* Dataset
-=-=-
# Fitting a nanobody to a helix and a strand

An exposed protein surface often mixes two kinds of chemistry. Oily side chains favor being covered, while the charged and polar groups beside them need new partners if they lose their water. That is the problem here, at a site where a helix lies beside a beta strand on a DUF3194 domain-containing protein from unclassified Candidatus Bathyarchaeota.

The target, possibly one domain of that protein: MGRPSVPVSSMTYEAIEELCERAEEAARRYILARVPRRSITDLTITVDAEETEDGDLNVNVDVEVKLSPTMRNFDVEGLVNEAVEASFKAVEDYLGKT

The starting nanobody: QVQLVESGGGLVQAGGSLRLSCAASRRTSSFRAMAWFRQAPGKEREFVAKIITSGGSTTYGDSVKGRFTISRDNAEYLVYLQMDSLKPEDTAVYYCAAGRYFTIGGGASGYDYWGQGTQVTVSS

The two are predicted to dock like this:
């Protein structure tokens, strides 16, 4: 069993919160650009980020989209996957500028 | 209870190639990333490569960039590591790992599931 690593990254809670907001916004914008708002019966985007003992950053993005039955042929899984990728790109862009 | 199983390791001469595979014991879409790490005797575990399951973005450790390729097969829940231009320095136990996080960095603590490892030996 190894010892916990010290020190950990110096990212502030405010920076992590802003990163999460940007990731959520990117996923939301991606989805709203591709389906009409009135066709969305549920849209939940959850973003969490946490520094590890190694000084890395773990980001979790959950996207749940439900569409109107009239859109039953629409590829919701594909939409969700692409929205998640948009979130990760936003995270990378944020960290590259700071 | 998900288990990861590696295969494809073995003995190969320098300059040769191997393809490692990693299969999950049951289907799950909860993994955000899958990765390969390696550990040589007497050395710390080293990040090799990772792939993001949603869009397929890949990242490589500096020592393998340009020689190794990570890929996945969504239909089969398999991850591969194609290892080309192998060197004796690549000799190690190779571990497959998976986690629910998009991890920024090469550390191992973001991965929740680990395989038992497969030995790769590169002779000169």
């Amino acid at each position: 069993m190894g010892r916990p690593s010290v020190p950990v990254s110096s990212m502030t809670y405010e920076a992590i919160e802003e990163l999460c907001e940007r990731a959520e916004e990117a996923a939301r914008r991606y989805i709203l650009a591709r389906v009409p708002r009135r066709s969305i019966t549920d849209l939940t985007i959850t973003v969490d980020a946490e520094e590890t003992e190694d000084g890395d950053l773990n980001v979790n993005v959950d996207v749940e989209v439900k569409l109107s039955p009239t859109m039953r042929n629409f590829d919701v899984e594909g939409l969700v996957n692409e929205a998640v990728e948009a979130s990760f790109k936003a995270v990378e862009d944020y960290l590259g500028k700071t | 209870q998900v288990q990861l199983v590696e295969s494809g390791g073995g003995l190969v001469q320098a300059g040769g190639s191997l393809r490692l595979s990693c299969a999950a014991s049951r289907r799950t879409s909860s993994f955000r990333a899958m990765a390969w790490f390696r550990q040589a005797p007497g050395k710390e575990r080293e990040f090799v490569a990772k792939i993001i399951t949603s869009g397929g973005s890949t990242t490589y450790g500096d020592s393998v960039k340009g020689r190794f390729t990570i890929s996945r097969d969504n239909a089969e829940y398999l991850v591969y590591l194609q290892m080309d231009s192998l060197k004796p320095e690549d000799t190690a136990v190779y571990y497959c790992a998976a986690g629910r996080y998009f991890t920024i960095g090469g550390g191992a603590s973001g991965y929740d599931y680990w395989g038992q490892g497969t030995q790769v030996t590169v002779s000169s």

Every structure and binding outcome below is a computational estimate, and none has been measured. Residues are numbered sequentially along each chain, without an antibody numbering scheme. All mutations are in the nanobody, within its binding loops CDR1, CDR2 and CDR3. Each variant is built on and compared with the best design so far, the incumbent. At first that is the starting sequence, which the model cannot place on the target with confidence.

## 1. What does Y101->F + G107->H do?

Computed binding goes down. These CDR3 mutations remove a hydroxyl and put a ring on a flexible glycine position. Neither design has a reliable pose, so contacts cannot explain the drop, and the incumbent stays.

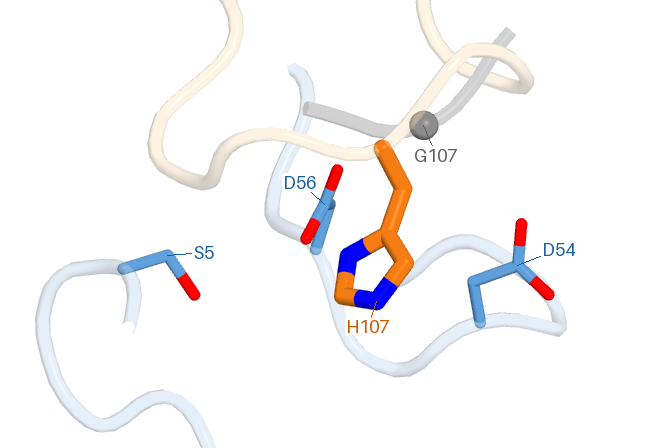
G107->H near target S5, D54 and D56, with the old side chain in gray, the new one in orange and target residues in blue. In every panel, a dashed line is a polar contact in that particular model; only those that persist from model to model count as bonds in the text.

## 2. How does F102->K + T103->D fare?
-=-=-
* Work to complete
Using the records above, output exactly the lines from the one containing "G107->H near target" through the last line, and no others.

* Task response
G107->H near target S5, D54 and D56, with the old side chain in gray, the new one in orange and target residues in blue. In every panel, a dashed line is a polar contact in that particular model; only those that persist from model to model count as bonds in the text.

## 2. How does F102->K + T103->D fare?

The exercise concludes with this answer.